Murphy pleas for volunteers
The state needs to “go to the bullpen” to reinforce its front-line medical workers, Murphy said Friday in calling for volunteers to help battle the coronavirus.
“This isn’t just for New Jersey residents either. We’re looking across our nation for help,” he said. “Retired nurses or doctors, nursing and medical students, EMTs, former members of our armed services medical corps, any of the above, any of the above. If you have training, we need you.”
Volunteers can sign up via a state web portal. Murphy said the state is trying to arrange transportation and housing for anyone who is interested.
A separate state web page is accepting donations of personal protective equipment.
Election-day voter registration for N.J. primary?
Gov. Phil Murphy said Thursday he still had not decided what to do about the state’s June 2 primary election — whether to postpone it or make other arrangements in the midst of a public health crisis.
Whenever that vote is held, the state needs to relax voter registration deadlines and take other steps to ensure fair and accessible elections, a coalition of voting rights advocates said Thursday.
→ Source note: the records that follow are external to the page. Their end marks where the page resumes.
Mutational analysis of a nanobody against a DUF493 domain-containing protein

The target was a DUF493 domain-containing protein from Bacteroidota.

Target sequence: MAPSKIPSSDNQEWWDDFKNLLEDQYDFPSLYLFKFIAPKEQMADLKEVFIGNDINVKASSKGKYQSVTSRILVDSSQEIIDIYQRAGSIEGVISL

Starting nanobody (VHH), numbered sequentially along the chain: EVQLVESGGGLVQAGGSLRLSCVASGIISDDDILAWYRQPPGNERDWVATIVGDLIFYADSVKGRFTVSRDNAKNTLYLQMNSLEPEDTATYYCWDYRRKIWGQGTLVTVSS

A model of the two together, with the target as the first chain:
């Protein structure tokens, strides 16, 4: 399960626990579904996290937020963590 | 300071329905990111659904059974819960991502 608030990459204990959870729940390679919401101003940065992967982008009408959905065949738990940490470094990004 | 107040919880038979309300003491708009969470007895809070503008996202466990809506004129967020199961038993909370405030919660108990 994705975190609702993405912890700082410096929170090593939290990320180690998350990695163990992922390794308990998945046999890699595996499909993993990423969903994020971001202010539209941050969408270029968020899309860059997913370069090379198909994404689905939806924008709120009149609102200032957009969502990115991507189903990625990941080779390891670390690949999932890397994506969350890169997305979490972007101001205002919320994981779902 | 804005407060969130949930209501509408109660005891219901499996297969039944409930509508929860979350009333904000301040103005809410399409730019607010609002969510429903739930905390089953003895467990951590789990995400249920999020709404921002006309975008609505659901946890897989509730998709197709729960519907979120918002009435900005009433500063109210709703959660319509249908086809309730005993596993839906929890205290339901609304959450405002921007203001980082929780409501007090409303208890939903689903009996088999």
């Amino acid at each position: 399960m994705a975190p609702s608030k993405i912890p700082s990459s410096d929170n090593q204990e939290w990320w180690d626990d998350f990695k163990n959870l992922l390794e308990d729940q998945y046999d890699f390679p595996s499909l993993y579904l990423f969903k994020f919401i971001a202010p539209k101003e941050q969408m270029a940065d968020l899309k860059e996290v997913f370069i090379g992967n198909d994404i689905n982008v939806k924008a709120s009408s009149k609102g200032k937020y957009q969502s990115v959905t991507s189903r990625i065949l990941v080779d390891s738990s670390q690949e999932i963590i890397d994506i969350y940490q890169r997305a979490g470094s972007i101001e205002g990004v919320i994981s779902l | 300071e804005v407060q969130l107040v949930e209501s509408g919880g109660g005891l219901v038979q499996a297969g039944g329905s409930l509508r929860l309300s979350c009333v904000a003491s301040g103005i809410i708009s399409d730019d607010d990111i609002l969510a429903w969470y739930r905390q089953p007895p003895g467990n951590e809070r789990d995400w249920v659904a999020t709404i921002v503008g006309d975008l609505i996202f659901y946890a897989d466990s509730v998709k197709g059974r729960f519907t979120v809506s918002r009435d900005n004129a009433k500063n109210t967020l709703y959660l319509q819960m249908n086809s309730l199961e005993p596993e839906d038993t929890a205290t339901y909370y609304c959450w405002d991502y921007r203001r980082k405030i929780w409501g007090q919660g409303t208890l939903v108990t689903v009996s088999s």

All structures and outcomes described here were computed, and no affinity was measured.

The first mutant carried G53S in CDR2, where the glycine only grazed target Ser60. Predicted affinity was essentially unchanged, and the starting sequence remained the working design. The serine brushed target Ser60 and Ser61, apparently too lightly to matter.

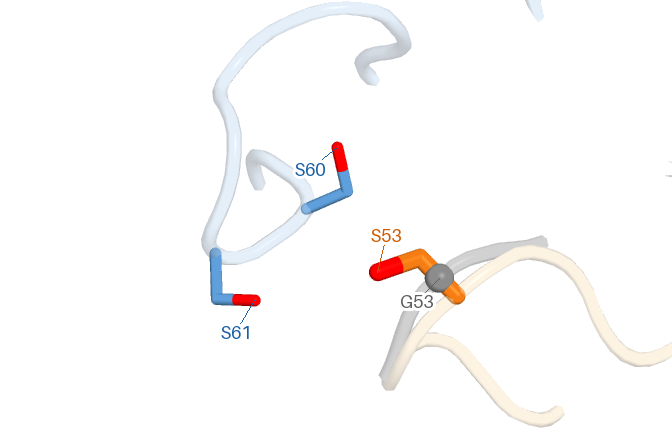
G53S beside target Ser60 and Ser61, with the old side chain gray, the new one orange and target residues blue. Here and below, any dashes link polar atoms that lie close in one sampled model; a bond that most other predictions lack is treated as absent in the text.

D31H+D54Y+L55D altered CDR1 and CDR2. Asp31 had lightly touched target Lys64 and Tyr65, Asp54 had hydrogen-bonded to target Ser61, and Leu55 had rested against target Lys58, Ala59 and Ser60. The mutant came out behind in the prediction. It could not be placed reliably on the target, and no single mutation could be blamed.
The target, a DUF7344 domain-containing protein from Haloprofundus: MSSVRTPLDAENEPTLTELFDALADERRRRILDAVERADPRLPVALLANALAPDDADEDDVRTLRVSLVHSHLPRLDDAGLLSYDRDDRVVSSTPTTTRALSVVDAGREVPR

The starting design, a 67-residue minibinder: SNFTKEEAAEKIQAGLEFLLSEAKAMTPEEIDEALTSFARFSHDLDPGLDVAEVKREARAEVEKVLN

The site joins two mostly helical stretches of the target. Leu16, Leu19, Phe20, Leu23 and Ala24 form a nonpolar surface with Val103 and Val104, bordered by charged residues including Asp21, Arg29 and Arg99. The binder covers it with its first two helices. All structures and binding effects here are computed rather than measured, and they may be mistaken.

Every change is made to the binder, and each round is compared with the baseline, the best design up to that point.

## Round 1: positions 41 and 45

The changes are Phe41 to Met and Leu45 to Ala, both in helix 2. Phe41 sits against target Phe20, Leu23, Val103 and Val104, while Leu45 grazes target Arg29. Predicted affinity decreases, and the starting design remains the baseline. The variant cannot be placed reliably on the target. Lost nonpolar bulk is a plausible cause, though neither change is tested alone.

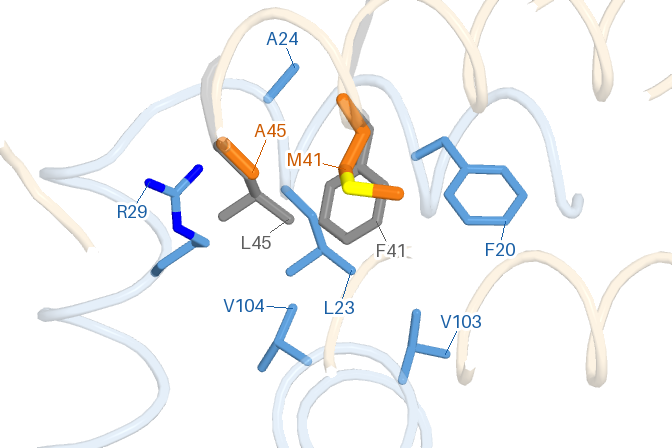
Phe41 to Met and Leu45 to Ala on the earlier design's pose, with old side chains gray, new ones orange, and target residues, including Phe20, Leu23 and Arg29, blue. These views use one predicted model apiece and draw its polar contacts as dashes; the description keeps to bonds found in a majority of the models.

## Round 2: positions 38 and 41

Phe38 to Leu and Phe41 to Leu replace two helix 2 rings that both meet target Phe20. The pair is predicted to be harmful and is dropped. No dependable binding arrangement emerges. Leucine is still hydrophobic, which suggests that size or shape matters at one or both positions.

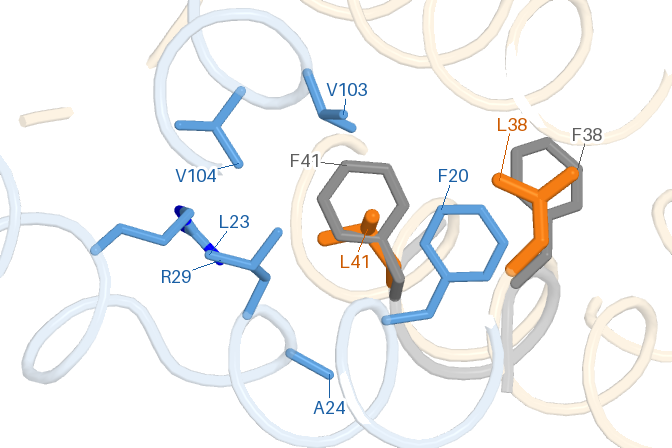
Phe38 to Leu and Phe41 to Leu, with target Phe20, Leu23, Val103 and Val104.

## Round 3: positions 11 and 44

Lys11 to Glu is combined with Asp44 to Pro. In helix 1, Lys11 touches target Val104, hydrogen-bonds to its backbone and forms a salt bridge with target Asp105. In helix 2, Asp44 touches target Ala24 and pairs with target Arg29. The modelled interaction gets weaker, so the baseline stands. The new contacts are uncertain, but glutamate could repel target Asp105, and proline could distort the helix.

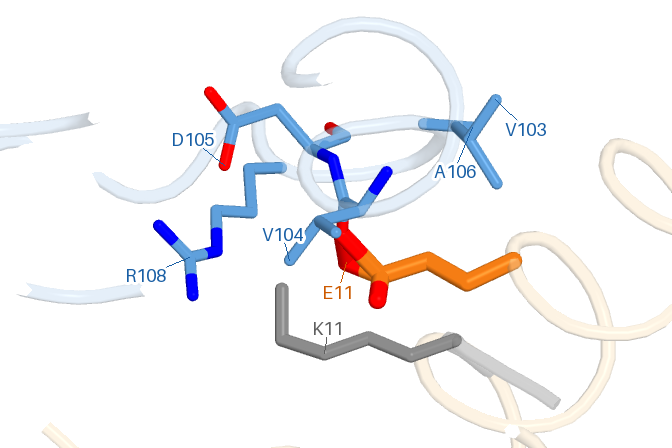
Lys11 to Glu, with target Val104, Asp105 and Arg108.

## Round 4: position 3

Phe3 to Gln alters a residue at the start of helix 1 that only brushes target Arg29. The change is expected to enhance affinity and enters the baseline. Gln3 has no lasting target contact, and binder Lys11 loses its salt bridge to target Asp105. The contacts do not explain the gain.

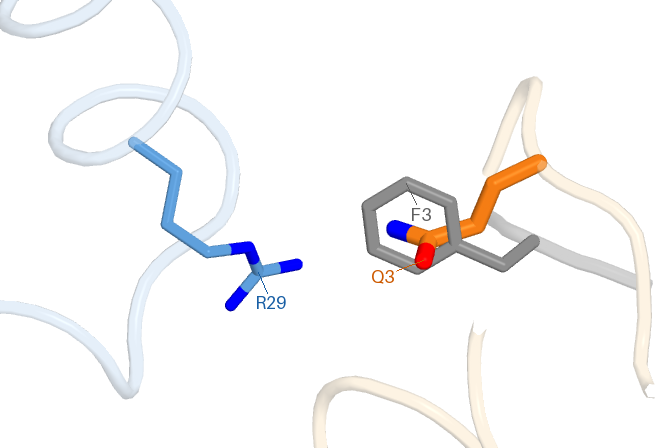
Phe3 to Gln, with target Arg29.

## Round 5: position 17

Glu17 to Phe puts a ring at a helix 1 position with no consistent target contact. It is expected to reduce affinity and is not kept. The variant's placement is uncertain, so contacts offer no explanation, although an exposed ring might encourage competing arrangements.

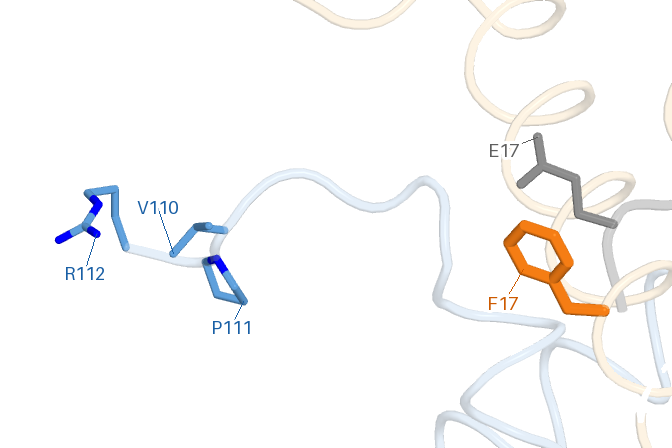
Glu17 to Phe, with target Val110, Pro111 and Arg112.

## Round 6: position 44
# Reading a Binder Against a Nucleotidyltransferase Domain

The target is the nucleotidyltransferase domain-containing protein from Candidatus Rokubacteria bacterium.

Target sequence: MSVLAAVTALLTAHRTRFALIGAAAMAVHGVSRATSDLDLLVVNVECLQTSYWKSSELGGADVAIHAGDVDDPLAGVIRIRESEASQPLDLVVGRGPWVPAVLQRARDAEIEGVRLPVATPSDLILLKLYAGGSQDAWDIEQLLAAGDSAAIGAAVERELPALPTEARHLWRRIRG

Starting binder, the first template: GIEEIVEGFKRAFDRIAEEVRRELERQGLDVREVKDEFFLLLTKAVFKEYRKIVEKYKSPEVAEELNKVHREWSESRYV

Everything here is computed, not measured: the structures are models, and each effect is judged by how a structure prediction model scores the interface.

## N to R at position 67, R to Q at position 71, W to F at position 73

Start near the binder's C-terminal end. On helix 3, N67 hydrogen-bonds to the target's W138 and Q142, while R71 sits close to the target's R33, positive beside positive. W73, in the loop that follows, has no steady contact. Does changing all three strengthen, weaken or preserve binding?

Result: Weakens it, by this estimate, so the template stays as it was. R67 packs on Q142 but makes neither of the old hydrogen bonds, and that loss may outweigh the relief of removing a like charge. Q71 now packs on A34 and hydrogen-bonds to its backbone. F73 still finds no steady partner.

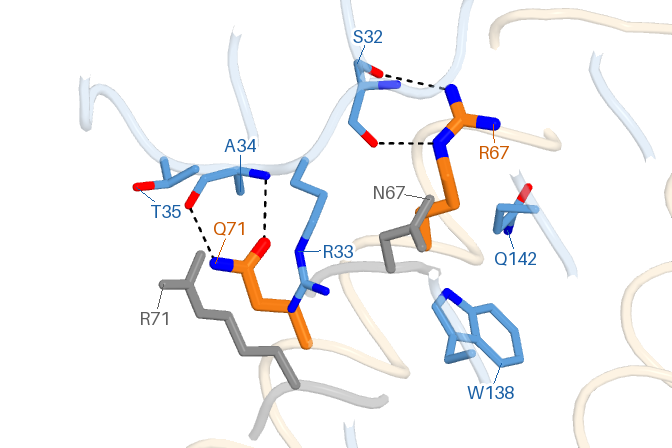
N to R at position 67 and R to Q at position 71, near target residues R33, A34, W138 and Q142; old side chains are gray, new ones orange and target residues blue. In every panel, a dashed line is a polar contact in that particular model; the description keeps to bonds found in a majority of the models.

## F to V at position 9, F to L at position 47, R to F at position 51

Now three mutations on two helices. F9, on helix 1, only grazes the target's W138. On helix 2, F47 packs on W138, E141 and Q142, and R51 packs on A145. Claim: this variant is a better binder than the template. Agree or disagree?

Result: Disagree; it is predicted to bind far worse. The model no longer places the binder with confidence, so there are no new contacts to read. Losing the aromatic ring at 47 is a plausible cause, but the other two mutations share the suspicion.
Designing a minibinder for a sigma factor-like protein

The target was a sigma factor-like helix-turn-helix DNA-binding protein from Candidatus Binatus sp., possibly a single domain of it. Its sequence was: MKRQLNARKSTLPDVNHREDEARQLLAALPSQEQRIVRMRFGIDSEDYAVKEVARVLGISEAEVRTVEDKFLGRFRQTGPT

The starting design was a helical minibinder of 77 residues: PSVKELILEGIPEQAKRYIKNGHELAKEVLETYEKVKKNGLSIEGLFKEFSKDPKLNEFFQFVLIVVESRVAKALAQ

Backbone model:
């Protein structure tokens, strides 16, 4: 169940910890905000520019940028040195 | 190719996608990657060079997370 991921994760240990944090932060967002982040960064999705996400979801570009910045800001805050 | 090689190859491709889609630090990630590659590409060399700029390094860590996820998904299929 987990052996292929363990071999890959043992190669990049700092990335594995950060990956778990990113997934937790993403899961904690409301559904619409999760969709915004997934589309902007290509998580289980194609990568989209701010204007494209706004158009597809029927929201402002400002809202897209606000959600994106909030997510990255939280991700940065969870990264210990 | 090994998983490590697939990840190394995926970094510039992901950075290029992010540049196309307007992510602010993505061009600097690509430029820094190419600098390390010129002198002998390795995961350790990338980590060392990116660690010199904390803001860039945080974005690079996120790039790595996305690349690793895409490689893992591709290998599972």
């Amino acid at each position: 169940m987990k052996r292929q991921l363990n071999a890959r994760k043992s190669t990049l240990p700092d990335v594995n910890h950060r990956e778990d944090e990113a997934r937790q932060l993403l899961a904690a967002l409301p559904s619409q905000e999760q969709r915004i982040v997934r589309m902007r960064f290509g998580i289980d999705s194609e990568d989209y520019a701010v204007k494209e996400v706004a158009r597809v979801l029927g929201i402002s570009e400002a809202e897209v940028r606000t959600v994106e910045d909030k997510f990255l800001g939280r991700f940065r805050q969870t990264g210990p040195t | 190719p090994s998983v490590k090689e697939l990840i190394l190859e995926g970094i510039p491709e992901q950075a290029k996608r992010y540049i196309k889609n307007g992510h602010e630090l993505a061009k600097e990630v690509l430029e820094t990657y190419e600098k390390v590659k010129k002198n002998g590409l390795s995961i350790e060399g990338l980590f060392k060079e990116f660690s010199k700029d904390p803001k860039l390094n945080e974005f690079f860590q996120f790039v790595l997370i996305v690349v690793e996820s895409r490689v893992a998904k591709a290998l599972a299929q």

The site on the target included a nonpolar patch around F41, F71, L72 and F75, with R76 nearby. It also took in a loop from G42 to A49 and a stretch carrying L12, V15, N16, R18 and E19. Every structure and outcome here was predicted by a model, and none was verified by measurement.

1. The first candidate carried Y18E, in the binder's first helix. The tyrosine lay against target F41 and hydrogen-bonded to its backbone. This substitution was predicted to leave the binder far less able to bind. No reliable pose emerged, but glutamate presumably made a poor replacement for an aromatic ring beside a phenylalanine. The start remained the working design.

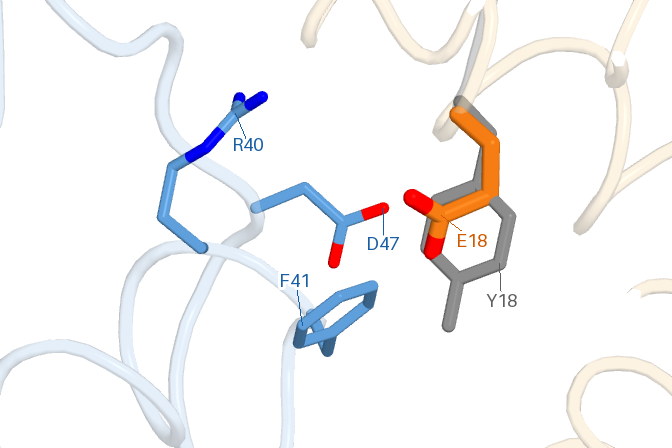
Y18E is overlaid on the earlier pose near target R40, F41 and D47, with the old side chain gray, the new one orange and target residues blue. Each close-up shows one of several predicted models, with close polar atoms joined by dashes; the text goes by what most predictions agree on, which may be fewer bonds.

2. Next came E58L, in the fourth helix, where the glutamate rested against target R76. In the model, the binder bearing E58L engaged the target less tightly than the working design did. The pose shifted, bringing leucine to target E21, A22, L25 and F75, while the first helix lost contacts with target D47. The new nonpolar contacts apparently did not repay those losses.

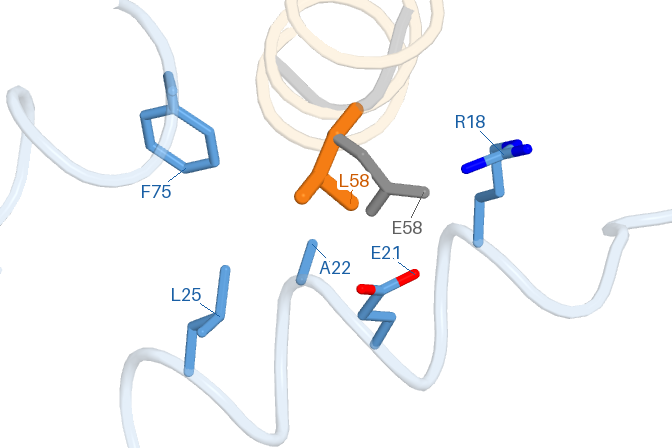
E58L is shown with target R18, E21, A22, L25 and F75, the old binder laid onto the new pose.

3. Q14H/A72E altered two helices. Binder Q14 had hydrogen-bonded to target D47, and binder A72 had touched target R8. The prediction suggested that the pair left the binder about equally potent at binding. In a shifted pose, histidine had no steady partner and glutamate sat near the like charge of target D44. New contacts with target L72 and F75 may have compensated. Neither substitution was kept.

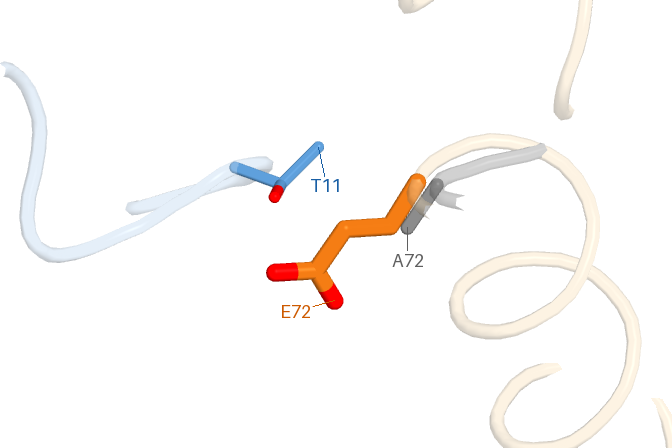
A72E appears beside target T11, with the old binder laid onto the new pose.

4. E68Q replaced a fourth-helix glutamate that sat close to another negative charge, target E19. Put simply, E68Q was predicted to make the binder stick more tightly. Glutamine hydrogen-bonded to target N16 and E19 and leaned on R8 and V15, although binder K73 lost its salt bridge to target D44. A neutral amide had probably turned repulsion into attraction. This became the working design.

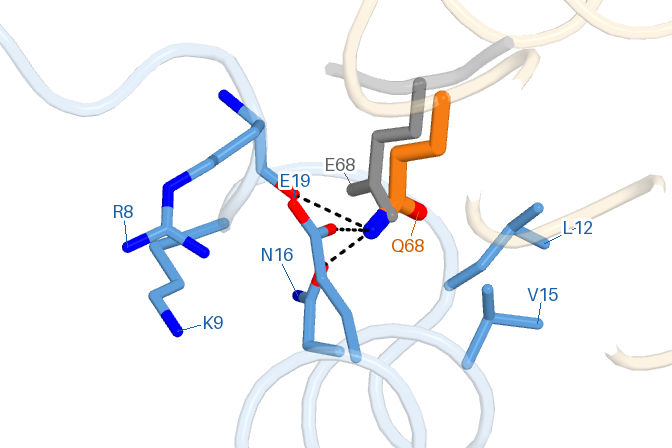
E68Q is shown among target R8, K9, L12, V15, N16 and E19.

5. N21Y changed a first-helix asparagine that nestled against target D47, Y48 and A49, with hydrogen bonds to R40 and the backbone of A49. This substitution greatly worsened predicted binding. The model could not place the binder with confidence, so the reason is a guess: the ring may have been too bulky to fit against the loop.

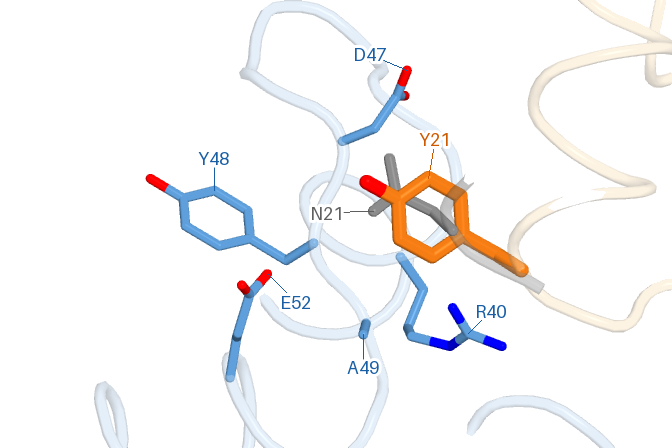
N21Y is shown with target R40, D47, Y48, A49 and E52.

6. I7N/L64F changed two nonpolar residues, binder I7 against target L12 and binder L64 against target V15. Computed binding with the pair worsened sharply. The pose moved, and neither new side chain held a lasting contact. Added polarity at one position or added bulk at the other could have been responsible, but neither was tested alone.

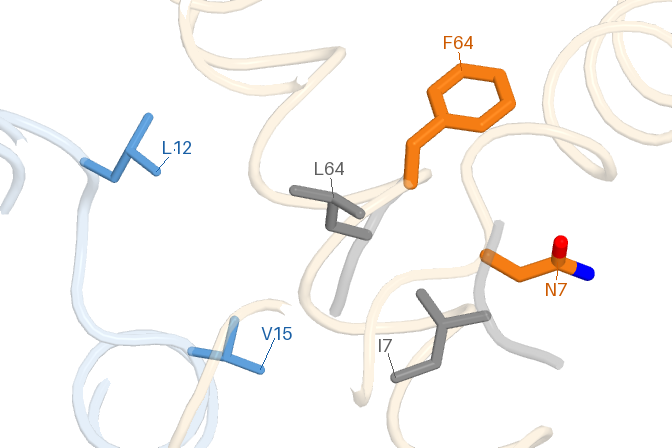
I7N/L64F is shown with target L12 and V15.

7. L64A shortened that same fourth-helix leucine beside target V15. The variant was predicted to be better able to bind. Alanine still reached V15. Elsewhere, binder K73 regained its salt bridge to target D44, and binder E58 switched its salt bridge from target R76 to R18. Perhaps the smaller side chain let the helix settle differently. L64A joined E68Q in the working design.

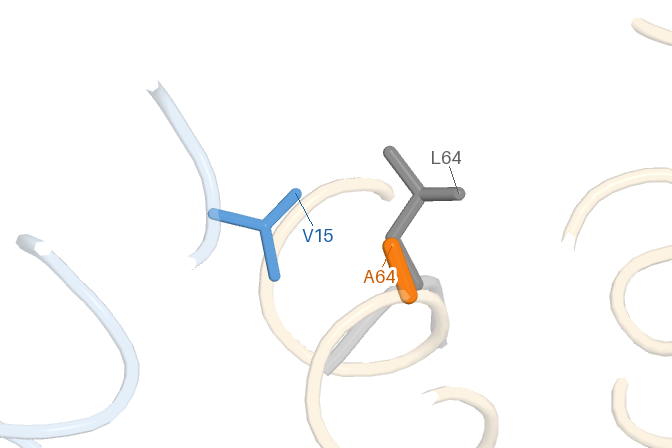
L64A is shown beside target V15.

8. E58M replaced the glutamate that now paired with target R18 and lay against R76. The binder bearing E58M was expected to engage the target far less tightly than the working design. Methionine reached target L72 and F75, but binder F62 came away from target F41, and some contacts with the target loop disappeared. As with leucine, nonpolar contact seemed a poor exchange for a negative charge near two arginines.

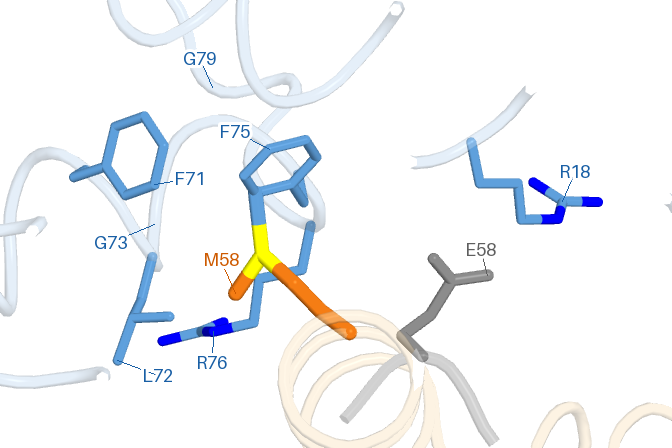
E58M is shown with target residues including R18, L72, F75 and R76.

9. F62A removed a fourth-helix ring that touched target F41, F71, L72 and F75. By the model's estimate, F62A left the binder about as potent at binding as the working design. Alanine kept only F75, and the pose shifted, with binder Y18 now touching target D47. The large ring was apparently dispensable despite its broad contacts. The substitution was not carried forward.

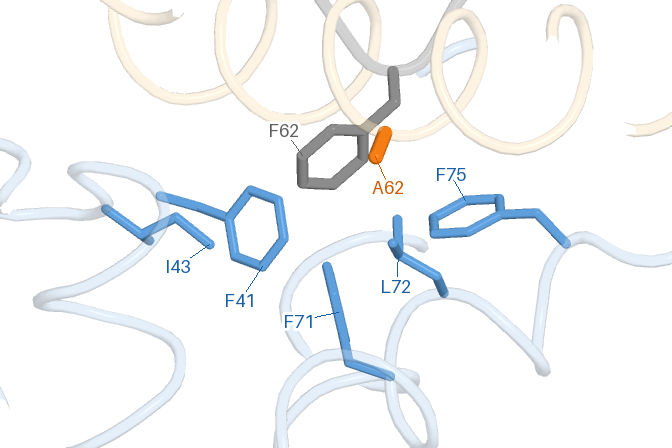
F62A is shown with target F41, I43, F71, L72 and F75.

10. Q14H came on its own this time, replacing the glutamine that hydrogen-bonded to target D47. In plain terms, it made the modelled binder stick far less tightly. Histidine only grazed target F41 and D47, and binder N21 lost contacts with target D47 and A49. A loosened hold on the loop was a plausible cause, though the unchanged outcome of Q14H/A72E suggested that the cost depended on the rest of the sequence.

In a letter to Murphy and Secretary of State Tahesha Way, the coalition called on the state to launch an online voter registration system and allow election-day voter registration. It also suggested sending vote-by-mail ballots with prepaid return envelopes to all registered voters.
While the state should encourage voting by mail, counties should also maintain in-person polling places that are properly sanitized for those who cannot mail in their ballots, the coalition said.
“We understand that there are no easy decisions,” sayd the letter from the New Jersey Institute for Social Justice, League of Women Voters of New Jersey and American Civil Liberties Union of New Jersey. “Every decision made during these trying times comes with repercussions and we thank you for your leadership in making these tough calls.”
Murphy previously rescheduled local elections in March and April to May 12 and ordered all voting to be done by mail.